Exercise requirements
Please write the listing below out again exactly, leaving every picture behind.

:: Dataset

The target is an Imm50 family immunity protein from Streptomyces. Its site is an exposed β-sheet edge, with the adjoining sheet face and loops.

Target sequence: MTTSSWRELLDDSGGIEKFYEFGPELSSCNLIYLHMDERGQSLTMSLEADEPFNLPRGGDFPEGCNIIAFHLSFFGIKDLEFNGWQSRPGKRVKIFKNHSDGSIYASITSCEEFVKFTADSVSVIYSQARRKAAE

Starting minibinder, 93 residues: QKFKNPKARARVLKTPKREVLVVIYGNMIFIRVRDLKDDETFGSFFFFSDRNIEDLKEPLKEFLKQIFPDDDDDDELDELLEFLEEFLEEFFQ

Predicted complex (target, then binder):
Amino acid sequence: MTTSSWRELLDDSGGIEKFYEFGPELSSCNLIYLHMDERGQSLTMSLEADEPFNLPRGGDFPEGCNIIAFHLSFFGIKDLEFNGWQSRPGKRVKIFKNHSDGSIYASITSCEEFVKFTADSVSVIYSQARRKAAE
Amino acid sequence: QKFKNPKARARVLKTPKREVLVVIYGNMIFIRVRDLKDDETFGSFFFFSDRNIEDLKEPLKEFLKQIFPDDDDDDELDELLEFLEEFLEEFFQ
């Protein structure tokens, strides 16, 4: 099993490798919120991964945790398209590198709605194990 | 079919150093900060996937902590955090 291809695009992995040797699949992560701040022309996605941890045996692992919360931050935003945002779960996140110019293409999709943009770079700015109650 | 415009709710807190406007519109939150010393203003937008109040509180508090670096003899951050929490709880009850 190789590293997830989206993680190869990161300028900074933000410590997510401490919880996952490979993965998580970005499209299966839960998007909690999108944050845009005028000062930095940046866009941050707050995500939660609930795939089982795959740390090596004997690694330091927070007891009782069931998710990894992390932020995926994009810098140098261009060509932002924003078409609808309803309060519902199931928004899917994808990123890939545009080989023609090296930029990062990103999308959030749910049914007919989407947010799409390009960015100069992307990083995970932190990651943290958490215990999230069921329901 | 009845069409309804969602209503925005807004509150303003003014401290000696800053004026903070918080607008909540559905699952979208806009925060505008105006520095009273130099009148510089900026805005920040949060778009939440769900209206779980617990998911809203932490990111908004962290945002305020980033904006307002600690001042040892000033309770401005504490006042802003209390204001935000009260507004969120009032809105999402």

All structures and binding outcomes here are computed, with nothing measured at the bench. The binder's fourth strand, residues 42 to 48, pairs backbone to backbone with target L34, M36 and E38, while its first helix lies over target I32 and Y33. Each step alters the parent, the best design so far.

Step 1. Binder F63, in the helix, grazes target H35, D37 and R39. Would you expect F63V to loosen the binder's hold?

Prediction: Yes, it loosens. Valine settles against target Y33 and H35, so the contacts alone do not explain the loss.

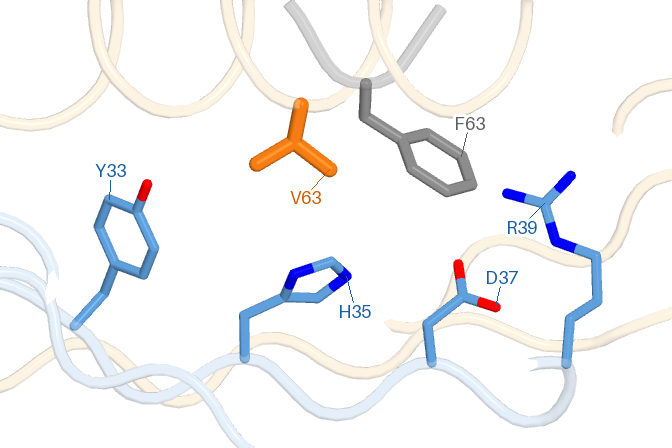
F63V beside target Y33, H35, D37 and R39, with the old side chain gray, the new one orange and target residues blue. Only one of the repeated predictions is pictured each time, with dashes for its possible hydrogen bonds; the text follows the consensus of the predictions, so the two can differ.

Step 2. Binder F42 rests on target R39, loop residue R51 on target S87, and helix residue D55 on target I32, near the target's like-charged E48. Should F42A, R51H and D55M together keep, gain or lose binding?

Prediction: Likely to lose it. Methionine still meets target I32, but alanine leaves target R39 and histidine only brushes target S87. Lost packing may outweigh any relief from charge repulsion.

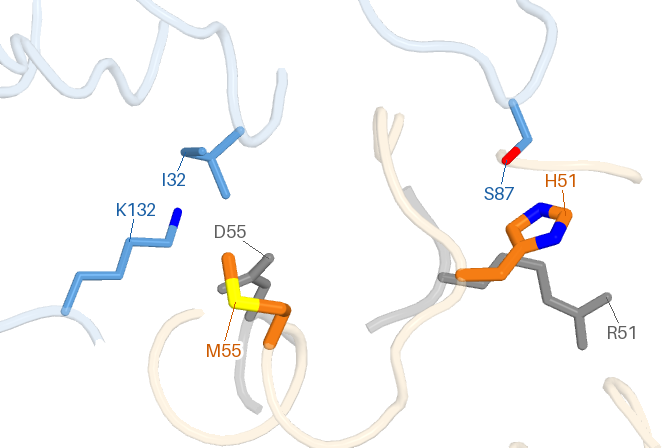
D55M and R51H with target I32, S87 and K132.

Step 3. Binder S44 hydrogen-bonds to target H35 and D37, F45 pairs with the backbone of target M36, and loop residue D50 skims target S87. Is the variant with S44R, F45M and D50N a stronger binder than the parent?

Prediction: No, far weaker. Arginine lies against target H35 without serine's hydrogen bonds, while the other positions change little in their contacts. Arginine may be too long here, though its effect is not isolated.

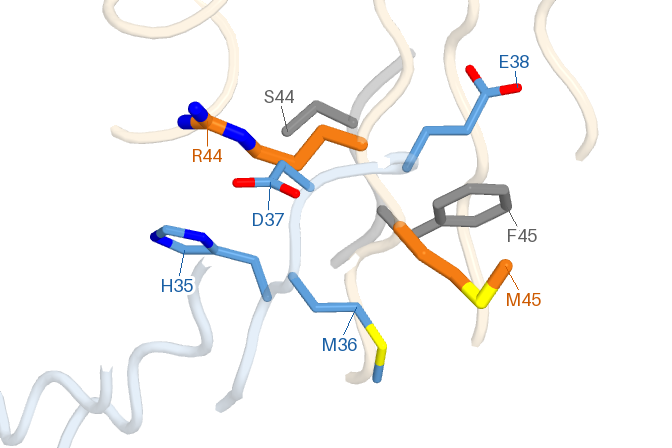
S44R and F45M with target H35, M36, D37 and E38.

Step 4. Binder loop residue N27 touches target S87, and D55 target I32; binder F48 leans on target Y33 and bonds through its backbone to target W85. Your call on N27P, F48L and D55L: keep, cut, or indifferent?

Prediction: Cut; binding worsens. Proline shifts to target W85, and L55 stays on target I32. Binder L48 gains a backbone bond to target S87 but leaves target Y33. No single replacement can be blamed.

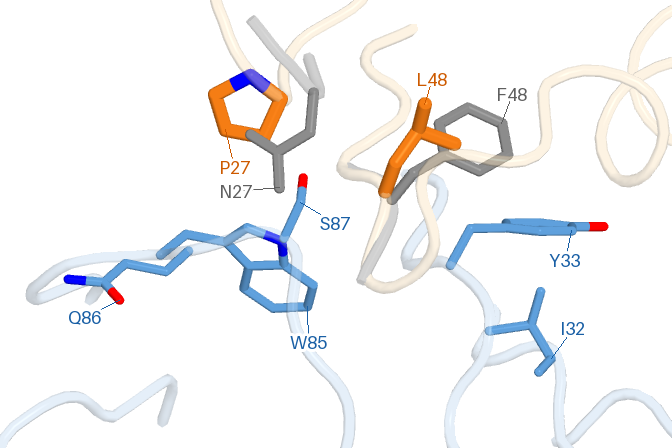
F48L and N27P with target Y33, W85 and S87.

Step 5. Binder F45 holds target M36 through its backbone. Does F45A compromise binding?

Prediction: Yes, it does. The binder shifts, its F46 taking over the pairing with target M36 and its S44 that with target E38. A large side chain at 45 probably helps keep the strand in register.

::::

Response area
The target is an Imm50 family immunity protein from Streptomyces. Its site is an exposed β-sheet edge, with the adjoining sheet face and loops.

Target sequence: MTTSSWRELLDDSGGIEKFYEFGPELSSCNLIYLHMDERGQSLTMSLEADEPFNLPRGGDFPEGCNIIAFHLSFFGIKDLEFNGWQSRPGKRVKIFKNHSDGSIYASITSCEEFVKFTADSVSVIYSQARRKAAE

Starting minibinder, 93 residues: QKFKNPKARARVLKTPKREVLVVIYGNMIFIRVRDLKDDETFGSFFFFSDRNIEDLKEPLKEFLKQIFPDDDDDDELDELLEFLEEFLEEFFQ

Predicted complex (target, then binder):
Amino acid sequence: MTTSSWRELLDDSGGIEKFYEFGPELSSCNLIYLHMDERGQSLTMSLEADEPFNLPRGGDFPEGCNIIAFHLSFFGIKDLEFNGWQSRPGKRVKIFKNHSDGSIYASITSCEEFVKFTADSVSVIYSQARRKAAE
Amino acid sequence: QKFKNPKARARVLKTPKREVLVVIYGNMIFIRVRDLKDDETFGSFFFFSDRNIEDLKEPLKEFLKQIFPDDDDDDELDELLEFLEEFLEEFFQ
């Protein structure tokens, strides 16, 4: 099993490798919120991964945790398209590198709605194990 | 079919150093900060996937902590955090 291809695009992995040797699949992560701040022309996605941890045996692992919360931050935003945002779960996140110019293409999709943009770079700015109650 | 415009709710807190406007519109939150010393203003937008109040509180508090670096003899951050929490709880009850 190789590293997830989206993680190869990161300028900074933000410590997510401490919880996952490979993965998580970005499209299966839960998007909690999108944050845009005028000062930095940046866009941050707050995500939660609930795939089982795959740390090596004997690694330091927070007891009782069931998710990894992390932020995926994009810098140098261009060509932002924003078409609808309803309060519902199931928004899917994808990123890939545009080989023609090296930029990062990103999308959030749910049914007919989407947010799409390009960015100069992307990083995970932190990651943290958490215990999230069921329901 | 009845069409309804969602209503925005807004509150303003003014401290000696800053004026903070918080607008909540559905699952979208806009925060505008105006520095009273130099009148510089900026805005920040949060778009939440769900209206779980617990998911809203932490990111908004962290945002305020980033904006307002600690001042040892000033309770401005504490006042802003209390204001935000009260507004969120009032809105999402």

All structures and binding outcomes here are computed, with nothing measured at the bench. The binder's fourth strand, residues 42 to 48, pairs backbone to backbone with target L34, M36 and E38, while its first helix lies over target I32 and Y33. Each step alters the parent, the best design so far.

Step 1. Binder F63, in the helix, grazes target H35, D37 and R39. Would you expect F63V to loosen the binder's hold?

Prediction: Yes, it loosens. Valine settles against target Y33 and H35, so the contacts alone do not explain the loss.

F63V beside target Y33, H35, D37 and R39, with the old side chain gray, the new one orange and target residues blue. Only one of the repeated predictions is pictured each time, with dashes for its possible hydrogen bonds; the text follows the consensus of the predictions, so the two can differ.

Step 2. Binder F42 rests on target R39, loop residue R51 on target S87, and helix residue D55 on target I32, near the target's like-charged E48. Should F42A, R51H and D55M together keep, gain or lose binding?

Prediction: Likely to lose it. Methionine still meets target I32, but alanine leaves target R39 and histidine only brushes target S87. Lost packing may outweigh any relief from charge repulsion.

D55M and R51H with target I32, S87 and K132.

Step 3. Binder S44 hydrogen-bonds to target H35 and D37, F45 pairs with the backbone of target M36, and loop residue D50 skims target S87. Is the variant with S44R, F45M and D50N a stronger binder than the parent?

Prediction: No, far weaker. Arginine lies against target H35 without serine's hydrogen bonds, while the other positions change little in their contacts. Arginine may be too long here, though its effect is not isolated.

S44R and F45M with target H35, M36, D37 and E38.

Step 4. Binder loop residue N27 touches target S87, and D55 target I32; binder F48 leans on target Y33 and bonds through its backbone to target W85. Your call on N27P, F48L and D55L: keep, cut, or indifferent?

Prediction: Cut; binding worsens. Proline shifts to target W85, and L55 stays on target I32. Binder L48 gains a backbone bond to target S87 but leaves target Y33. No single replacement can be blamed.

F48L and N27P with target Y33, W85 and S87.

Step 5. Binder F45 holds target M36 through its backbone. Does F45A compromise binding?

Prediction: Yes, it does. The binder shifts, its F46 taking over the pairing with target M36 and its S44 that with target E38. A large side chain at 45 probably helps keep the strand in register.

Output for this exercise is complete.